Clinical Trials Put Volunteers’ Lives At Risk In Telangana
However, sources revealed that a troubling development last month may be a pointer to not all clinical trials going well in Hyderabad.
Hyderabad:The Central Drugs Standard Control Organisation (CDSCO) may have chosen not to provide information sought on serious adverse events (SAEs) or SAE related deaths in Hyderabad and Telangana for the past five years as sought in an RTI inquiry filed with the central government organisation. However, sources revealed that a troubling development last month may be a pointer to not all clinical trials going well in Hyderabad.
According to the sources, a ‘volunteer’ who was promised Rs 20,000 in return for participating in a clinical trial in Hyderabad — that was ostensibly being conducted using two Class I drugs for treating cardiac failure or serious cardiac related incidents — visited a government hospital this June and July, complaining of severe pain in the chest, and giddiness.

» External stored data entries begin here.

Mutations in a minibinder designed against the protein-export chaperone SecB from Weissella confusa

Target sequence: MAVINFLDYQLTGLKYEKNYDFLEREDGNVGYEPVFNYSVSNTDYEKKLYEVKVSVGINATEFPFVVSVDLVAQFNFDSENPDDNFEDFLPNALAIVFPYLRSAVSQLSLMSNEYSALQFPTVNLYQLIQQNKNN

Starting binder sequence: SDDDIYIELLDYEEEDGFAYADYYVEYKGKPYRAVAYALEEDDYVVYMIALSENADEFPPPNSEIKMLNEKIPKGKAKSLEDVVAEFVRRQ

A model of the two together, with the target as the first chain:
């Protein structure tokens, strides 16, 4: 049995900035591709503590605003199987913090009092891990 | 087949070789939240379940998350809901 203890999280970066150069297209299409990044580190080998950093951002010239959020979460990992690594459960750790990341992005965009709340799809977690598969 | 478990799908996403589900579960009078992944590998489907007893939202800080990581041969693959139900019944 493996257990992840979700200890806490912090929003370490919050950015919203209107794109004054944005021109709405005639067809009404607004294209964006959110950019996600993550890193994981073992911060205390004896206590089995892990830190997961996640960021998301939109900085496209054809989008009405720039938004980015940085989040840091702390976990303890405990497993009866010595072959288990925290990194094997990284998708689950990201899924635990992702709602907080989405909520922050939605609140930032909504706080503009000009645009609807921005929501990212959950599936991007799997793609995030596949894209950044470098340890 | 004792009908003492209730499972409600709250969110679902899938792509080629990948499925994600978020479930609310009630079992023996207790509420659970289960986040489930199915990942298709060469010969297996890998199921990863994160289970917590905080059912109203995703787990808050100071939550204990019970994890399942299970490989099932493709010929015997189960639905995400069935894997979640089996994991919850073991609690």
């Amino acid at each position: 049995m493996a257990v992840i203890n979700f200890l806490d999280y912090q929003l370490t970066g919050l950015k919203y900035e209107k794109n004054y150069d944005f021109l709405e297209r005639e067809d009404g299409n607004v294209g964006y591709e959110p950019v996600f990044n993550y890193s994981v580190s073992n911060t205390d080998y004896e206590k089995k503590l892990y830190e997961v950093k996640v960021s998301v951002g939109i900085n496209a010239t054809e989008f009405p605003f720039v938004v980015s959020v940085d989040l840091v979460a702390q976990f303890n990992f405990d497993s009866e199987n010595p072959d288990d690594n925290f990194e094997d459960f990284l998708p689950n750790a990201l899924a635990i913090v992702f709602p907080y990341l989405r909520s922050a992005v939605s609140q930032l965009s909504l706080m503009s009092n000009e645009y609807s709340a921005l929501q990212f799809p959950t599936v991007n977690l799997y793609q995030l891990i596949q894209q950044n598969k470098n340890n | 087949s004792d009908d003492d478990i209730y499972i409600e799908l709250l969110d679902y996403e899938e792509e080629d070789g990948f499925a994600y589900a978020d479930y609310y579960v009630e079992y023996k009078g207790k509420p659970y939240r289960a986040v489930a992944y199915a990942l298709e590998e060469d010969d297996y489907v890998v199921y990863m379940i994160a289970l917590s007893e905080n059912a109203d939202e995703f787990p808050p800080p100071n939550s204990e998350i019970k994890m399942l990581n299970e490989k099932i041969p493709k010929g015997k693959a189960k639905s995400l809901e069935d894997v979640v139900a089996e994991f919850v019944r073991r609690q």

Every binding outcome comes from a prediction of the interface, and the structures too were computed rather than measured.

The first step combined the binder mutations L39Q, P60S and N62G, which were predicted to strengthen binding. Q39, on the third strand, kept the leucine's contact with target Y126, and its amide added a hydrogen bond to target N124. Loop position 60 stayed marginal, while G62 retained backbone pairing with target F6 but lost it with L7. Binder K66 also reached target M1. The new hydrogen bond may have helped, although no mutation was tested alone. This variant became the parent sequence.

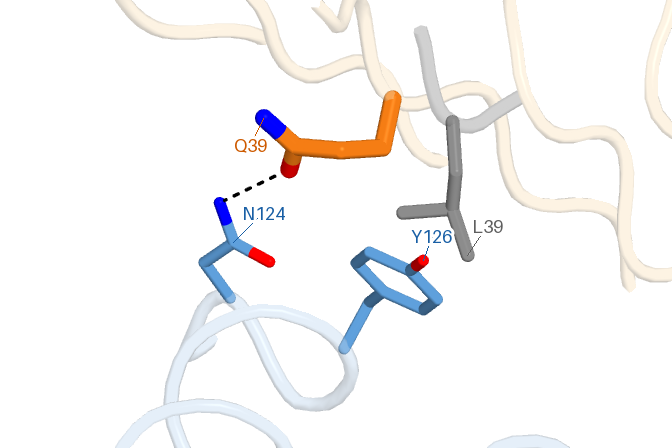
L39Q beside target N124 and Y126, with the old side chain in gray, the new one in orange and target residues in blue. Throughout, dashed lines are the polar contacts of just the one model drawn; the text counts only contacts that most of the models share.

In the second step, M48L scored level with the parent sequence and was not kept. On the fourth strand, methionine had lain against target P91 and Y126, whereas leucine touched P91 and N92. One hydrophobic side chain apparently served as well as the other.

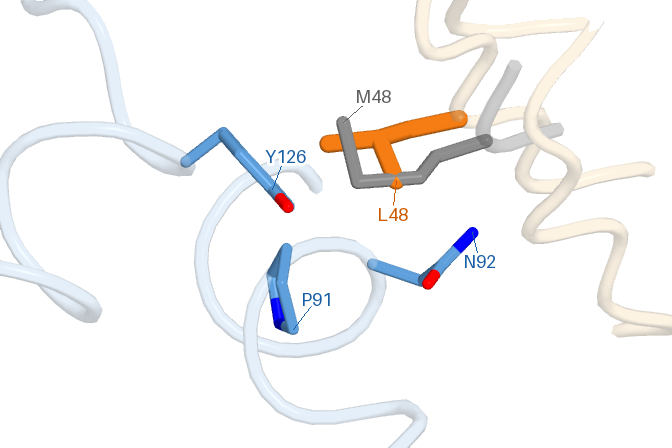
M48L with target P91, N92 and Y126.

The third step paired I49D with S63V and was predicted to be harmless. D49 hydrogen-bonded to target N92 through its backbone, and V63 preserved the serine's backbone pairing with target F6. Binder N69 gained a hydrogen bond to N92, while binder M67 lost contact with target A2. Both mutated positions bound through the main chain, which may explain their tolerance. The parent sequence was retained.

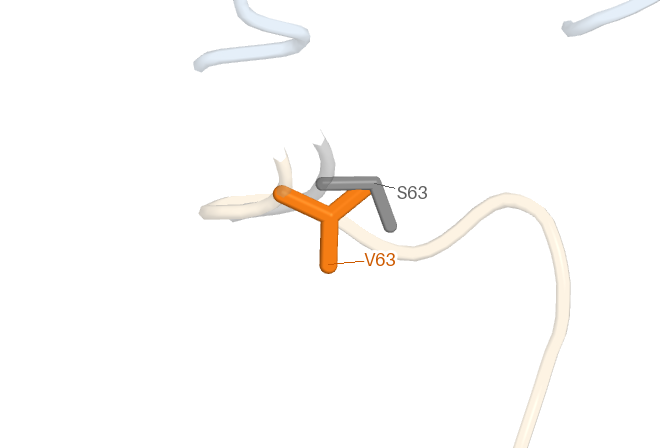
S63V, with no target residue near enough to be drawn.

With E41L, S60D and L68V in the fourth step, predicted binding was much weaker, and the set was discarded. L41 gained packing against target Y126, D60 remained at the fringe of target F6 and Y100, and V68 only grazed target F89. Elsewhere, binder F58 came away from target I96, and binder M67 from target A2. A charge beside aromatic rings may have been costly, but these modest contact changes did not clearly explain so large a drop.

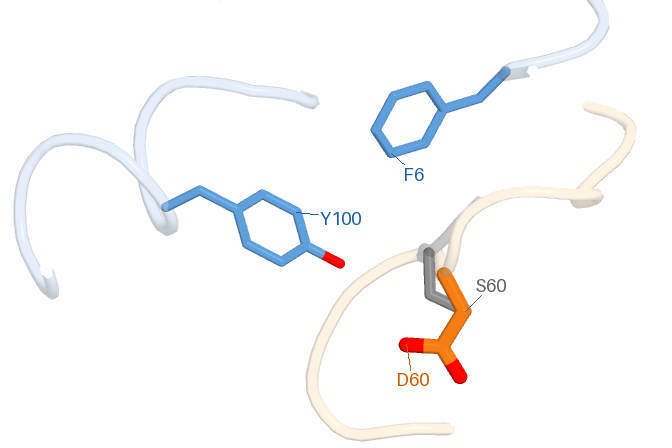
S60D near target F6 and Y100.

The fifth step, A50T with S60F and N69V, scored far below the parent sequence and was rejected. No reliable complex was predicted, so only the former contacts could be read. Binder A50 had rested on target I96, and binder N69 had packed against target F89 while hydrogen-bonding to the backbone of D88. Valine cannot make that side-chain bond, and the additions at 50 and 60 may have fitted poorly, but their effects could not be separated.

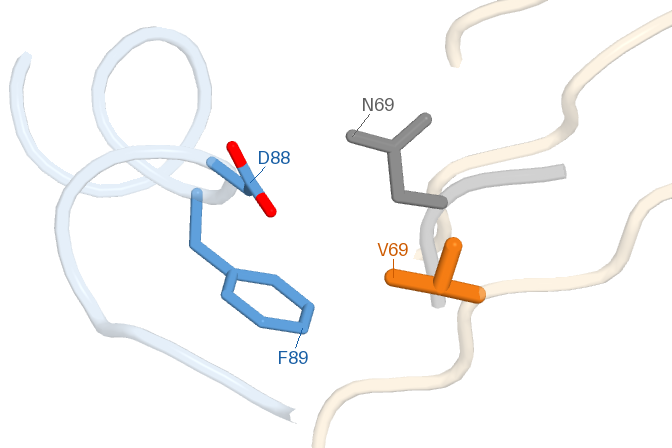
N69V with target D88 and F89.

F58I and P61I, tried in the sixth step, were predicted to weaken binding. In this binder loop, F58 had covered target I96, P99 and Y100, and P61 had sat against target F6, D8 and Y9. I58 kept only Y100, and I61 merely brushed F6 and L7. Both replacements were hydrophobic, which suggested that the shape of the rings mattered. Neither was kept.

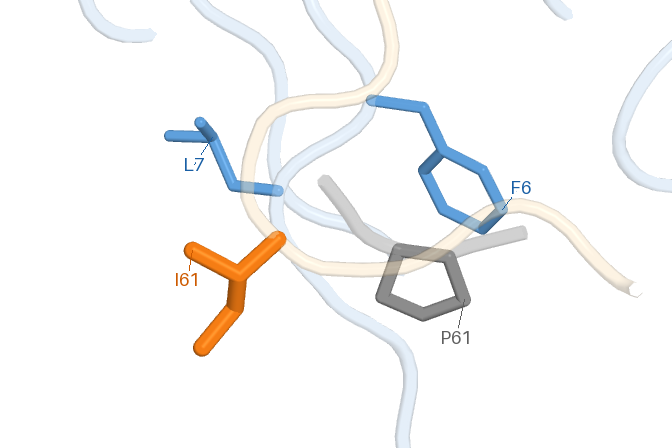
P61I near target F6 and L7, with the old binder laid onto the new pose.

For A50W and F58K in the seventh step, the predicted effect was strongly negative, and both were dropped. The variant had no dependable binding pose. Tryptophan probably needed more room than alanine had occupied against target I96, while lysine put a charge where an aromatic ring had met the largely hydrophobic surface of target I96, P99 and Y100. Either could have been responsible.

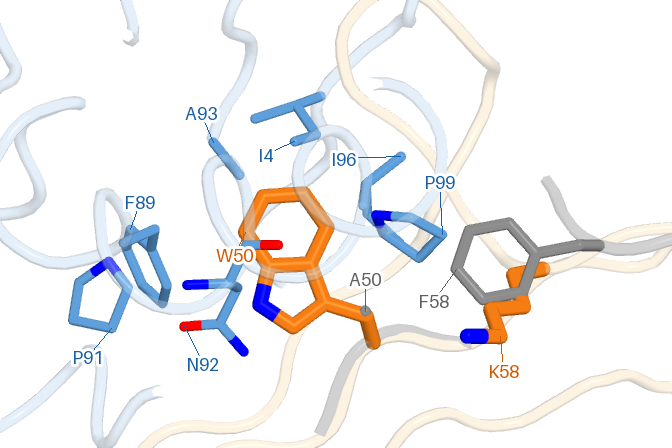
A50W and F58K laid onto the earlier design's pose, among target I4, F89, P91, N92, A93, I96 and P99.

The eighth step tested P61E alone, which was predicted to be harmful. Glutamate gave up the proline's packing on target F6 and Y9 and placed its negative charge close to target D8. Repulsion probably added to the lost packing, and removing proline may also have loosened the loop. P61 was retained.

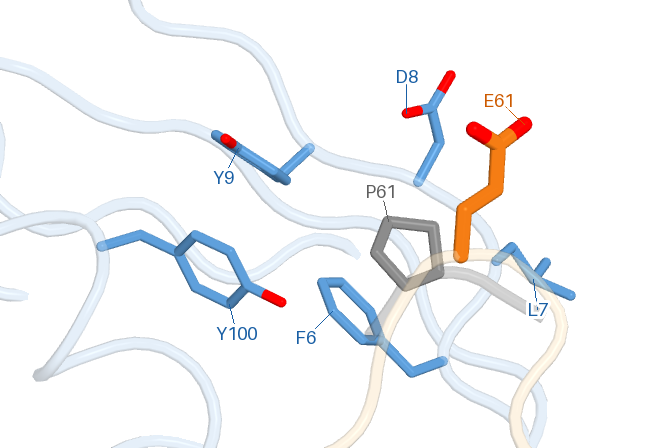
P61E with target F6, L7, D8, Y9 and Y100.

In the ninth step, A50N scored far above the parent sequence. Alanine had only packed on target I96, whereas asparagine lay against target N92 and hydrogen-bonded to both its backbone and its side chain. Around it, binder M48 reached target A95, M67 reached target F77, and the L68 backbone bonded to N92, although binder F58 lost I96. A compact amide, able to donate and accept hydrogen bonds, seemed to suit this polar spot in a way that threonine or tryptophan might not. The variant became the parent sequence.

This person also revealed at the hospital that a fellow participant in the same trial had died a few days prior to his hospital visit after reporting similar complaints. In addition to the two drugs/combinations named by the person, the sources said that it was also informed by this participant that along with the two drugs, a powder mixed in water was also administered but no information was provided as to what this third material was.
The sources said the participant admitted to having signed an ‘informed consent’ form but wanted to withdraw from the trial as he was worried for his life after the death of a fellow participant. However, when this participant approached the CRO conducting the trial and reported his symptoms and sought help, this ‘volunteer’ was warned not to talk about a co-participant dying, and say nothing about the trial as the company had “all the information, address, Aadhaar number, and family details,” the sources said.
Instead of attending to the participant’s concerns as required by law, the CRO, the sources said, gave the trial participant `500 and was sent to a government hospital for treatment. “This person, who came with complaints of chest pain twice, once in June and again in July, was very worried that the company doing the trial would follow through with its threat. Though we had an attendant accompany the person to get the tests done, the participant slipped away and never returned. All efforts to reach the person subsequently on the provided phone number proved futile,” the sources said.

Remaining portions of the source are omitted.